PI 10: Professor Claire Rickard, RN, GradDip N(CritCare), PhD, FACN qualified as a Registered Nurse in 1992 and specialised in acute and critical hospital care, before moving into research in 1997 to manage pharmaceutical and investigator-initiated trials at the Royal Brisbane and Women’s Hospital. Over the following decade, she held a variety of hospital and university based research positions in Queensland, Victoria and Tasmania, and completed a PhD on the duration of intravascular administration set use in 2004. Rickard joined Griffith University in 2007 and established the Griffith University Intravascular Device Research Group which developed into the Australian Vascular Access Teaching and Research Group (AVATAR). The group includes nursing and medical clinicians, microbiologists, chemists, engineers, statisticians and economists. AVATAR predominantly undertakes large randomized controlled trials in conjunction with major hospitals in Queensland, NSW, Perth, and Victoria. AVATAR also has a significant lab based program, and a strong team undertaking Cochrane Systematic Reviews. Educational courses and knowledge translation workshops were introduced in 2013. Rickard is Professor of Nursing in the National Health and Medical Research Council (NHMRC) Centre of Research Excellence in Nursing at Griffith University, also the Acute and Critical Care Unit Leader with the Centre for Health Innovation in the Griffith Health Institute.

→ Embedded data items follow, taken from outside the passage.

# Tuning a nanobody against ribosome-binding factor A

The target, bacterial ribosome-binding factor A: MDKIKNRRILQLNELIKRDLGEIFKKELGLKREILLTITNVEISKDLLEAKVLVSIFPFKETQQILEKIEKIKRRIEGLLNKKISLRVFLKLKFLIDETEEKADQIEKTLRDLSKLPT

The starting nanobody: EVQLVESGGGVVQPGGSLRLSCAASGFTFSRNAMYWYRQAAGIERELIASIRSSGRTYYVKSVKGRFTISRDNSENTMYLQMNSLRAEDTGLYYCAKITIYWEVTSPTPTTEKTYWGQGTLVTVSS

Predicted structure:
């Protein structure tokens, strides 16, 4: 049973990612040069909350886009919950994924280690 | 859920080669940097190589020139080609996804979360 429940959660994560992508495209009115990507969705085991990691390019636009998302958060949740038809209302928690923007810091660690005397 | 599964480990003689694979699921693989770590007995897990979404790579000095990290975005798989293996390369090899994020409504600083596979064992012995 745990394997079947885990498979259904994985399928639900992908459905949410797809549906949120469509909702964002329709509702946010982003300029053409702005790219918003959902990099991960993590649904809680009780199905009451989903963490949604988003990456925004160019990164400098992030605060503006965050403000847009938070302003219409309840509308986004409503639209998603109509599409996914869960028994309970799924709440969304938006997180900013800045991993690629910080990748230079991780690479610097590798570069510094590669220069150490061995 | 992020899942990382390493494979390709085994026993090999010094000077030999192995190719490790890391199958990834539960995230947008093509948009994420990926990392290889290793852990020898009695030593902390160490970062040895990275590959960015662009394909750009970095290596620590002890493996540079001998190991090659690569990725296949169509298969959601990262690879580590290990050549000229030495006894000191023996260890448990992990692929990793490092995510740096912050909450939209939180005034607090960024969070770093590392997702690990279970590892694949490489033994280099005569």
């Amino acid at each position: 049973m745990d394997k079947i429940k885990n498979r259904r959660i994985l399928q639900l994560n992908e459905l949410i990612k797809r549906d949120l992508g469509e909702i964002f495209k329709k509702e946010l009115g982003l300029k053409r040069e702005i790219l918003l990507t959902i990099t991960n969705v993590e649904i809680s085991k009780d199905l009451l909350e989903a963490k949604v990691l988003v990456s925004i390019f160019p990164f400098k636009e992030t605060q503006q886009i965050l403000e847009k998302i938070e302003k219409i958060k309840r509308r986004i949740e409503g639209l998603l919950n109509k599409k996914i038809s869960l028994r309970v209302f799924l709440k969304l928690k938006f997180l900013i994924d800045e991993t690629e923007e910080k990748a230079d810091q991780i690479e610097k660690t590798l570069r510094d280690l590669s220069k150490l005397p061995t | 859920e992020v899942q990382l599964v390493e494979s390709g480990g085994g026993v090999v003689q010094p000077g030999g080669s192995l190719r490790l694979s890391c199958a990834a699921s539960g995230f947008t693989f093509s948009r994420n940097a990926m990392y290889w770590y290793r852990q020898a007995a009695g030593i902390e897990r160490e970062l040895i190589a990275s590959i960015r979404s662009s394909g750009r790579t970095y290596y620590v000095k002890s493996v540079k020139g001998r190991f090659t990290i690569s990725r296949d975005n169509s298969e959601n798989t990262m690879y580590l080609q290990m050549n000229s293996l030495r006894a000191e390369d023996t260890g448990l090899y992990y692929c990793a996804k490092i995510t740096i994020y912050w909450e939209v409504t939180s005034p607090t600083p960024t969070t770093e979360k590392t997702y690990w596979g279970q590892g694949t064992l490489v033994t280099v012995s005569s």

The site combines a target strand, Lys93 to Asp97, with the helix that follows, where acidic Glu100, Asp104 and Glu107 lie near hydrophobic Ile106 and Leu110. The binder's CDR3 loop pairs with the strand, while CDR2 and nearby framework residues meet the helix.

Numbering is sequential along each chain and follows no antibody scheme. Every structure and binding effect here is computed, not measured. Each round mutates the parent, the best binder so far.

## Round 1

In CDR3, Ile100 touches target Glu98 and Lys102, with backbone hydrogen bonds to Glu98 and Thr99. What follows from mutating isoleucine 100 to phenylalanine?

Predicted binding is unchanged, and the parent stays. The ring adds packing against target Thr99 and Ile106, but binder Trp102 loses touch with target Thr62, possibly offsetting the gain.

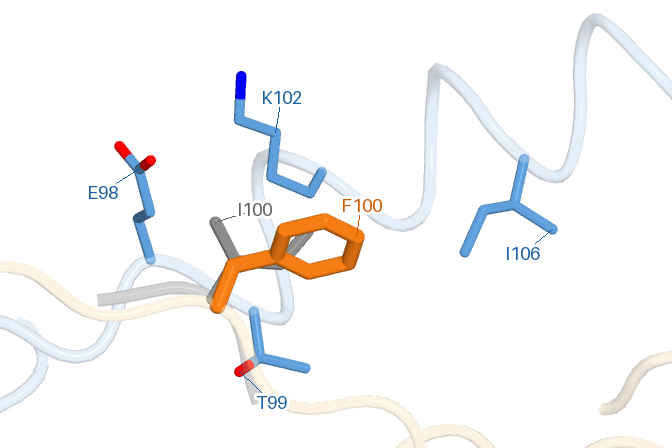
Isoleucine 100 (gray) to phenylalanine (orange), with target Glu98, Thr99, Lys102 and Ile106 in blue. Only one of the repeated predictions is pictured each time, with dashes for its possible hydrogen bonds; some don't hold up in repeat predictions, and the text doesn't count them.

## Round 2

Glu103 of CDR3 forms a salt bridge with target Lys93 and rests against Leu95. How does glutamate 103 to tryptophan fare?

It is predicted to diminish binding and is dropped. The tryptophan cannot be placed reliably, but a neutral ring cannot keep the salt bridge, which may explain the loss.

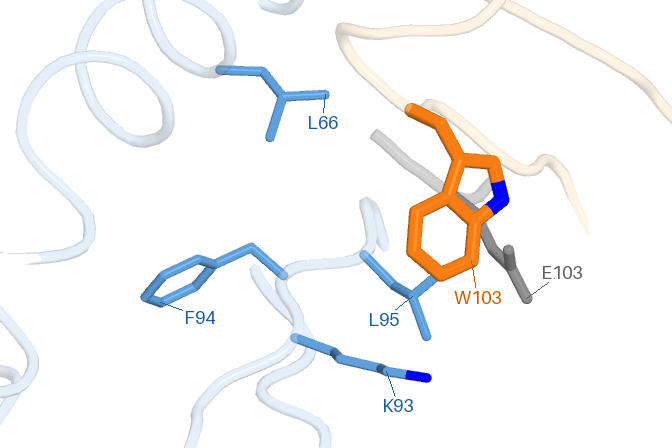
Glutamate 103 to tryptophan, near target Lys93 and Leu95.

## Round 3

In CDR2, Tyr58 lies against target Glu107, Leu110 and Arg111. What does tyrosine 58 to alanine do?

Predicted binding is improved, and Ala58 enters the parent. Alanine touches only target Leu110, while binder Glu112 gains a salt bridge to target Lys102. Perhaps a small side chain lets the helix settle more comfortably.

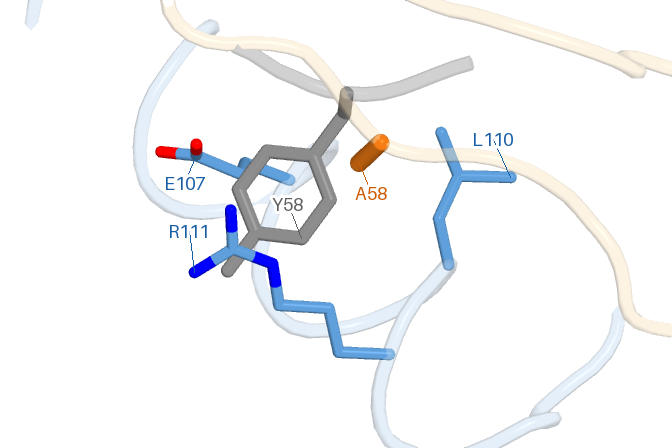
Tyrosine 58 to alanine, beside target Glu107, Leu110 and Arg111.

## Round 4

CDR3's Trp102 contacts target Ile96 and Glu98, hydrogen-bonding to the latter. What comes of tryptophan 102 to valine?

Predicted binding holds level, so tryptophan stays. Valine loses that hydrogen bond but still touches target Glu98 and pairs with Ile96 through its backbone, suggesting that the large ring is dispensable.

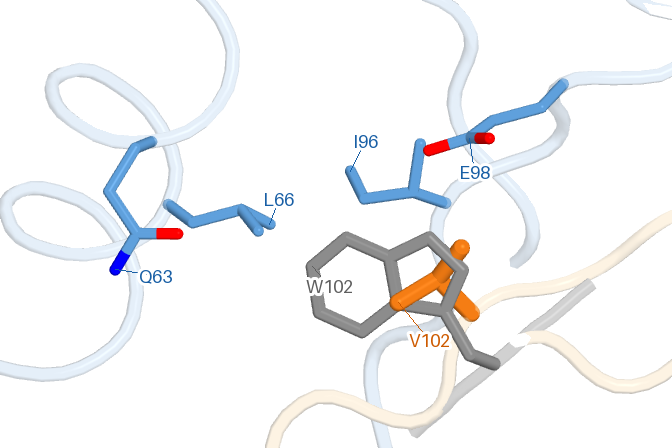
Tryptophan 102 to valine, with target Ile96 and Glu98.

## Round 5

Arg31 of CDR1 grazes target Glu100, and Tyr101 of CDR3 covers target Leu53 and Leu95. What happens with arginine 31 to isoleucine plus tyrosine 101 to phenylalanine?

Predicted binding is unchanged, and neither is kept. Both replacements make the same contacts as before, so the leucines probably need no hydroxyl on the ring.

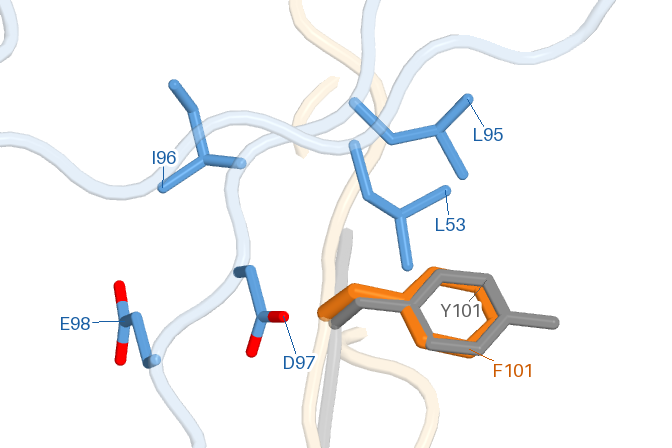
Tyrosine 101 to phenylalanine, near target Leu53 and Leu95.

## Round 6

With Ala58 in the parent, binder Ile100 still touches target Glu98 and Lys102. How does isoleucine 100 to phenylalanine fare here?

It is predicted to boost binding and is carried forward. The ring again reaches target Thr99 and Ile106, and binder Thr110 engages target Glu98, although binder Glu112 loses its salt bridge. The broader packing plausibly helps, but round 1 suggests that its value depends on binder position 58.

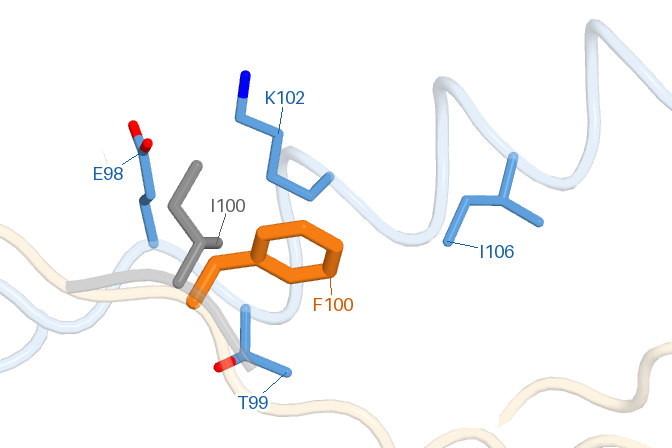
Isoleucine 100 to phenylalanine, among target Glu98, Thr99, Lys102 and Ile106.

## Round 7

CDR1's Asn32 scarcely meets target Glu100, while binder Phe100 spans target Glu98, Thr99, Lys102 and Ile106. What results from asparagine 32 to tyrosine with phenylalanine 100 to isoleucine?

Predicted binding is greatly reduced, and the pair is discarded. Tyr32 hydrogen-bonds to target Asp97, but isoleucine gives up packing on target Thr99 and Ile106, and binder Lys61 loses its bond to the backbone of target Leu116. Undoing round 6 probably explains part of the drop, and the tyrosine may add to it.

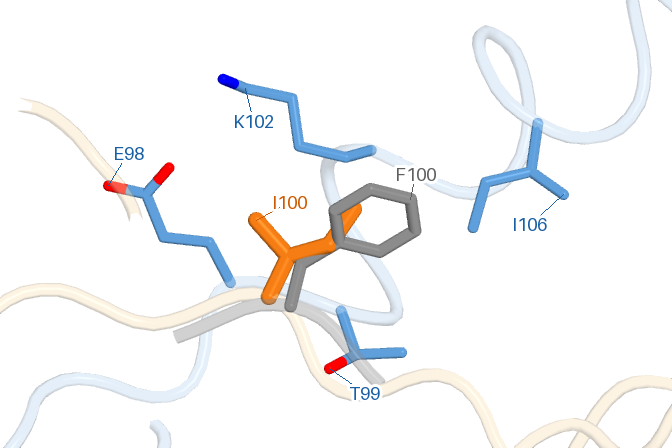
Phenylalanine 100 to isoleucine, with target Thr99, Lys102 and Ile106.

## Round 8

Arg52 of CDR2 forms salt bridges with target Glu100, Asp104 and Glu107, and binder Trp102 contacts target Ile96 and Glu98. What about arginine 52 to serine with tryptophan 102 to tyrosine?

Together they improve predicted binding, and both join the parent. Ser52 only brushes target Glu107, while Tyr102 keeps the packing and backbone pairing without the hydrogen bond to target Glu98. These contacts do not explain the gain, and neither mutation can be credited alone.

She is highly esteemed in the intravascular device field of research and has established connections with vascular device researchers across the globe. She is the recipient of numerous prestigious awards in health research and was recently inducted into the Sigma Theta Tau International Nurse Researcher Hall of Fame. Rickard has over 60 peer-reviewed publications including The Lancet, and several book chapters, with 750 citations in Scopus and an h-index of 14. Rickard’s research has attracted over $6 million in funding from the NHMRC and other granting bodies.